To interpret these results, the authors construct a simplified analytical model based on linear growth rates of the two‑stream instability and a criterion for wave‑particle trapping at saturation. The model reproduces the simulation‑derived scaling of the accelerated fraction, confirming that the observed acceleration is a generic feature of non‑linear beam‑plasma relaxation rather than an artifact of specific numerical parameters.

The astrophysical implication is significant for solar flare diagnostics. Hard X‑ray (HXR) emission observed by instruments such as RHESSI is traditionally modelled by assuming that the beam loses energy solely through collisional (Coulomb) losses, which leads to an inferred number of accelerated electrons that may be over‑estimated. The present study shows that collective plasma effects themselves generate a secondary population of suprathermal electrons, meaning that part of the HXR flux can be produced without invoking additional primary acceleration. Ignoring this non‑linear acceleration would therefore bias the inferred electron fluxes and the overall energy budget of flares.
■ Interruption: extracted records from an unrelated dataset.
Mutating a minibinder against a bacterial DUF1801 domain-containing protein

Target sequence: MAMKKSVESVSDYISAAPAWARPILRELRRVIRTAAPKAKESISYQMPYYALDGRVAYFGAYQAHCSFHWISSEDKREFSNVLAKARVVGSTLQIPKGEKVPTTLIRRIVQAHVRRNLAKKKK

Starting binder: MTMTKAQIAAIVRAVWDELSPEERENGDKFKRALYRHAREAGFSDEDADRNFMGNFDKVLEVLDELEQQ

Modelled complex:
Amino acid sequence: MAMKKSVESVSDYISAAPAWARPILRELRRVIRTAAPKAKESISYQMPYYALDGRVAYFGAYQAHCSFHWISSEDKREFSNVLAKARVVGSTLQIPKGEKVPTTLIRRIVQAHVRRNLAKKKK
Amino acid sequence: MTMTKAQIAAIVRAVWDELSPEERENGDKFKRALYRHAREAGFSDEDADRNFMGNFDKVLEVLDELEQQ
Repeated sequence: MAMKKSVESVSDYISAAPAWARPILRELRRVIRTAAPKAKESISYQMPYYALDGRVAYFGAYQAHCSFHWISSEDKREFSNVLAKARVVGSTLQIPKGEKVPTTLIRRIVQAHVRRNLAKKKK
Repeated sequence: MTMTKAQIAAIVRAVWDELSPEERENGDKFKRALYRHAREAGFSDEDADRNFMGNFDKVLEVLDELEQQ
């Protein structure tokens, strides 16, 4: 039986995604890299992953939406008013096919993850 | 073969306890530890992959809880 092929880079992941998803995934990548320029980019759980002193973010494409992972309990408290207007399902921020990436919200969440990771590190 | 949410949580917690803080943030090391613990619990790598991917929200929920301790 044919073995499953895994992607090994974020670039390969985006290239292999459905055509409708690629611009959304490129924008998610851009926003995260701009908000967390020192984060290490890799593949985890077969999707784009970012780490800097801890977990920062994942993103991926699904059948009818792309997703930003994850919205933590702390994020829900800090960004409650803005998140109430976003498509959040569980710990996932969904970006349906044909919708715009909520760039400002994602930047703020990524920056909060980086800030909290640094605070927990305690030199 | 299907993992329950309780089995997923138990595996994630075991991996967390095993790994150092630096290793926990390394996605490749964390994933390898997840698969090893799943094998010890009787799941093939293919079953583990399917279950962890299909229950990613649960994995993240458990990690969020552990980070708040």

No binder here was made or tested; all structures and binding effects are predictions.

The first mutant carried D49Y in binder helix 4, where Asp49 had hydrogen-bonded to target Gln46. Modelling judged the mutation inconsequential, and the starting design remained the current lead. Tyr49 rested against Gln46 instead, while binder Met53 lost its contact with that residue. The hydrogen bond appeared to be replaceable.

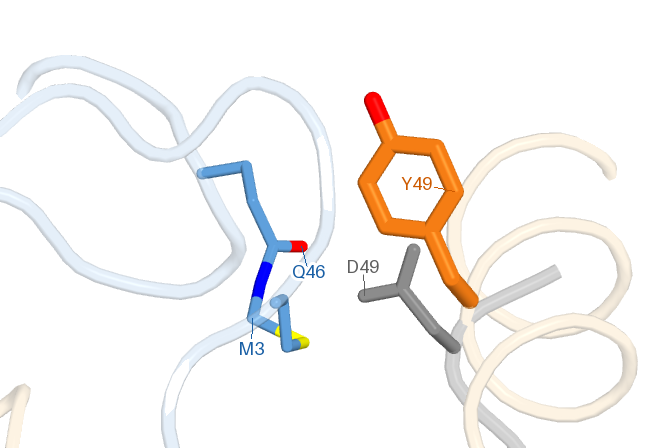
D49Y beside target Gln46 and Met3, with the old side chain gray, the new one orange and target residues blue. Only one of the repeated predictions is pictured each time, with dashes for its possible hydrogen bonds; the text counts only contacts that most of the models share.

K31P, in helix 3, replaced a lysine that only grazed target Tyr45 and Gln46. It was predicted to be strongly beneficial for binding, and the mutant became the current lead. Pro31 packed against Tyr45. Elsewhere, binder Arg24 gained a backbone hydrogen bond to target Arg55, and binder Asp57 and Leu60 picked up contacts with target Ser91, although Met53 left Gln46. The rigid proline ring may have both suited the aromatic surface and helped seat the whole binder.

In conclusion, the work demonstrates that during the non‑linear relaxation of a beam‑return‑current system in a magnetised plasma, a substantial fraction of the beam energy is re‑channeled into newly accelerated electrons. This process must be incorporated into flare models to obtain accurate estimates of electron numbers, energy partition, and to correctly interpret high‑resolution HXR spectra. Future investigations are suggested to explore more realistic flare conditions, such as spatially varying density, multiple beam components, and stronger turbulence, as well as direct comparisons with observational data.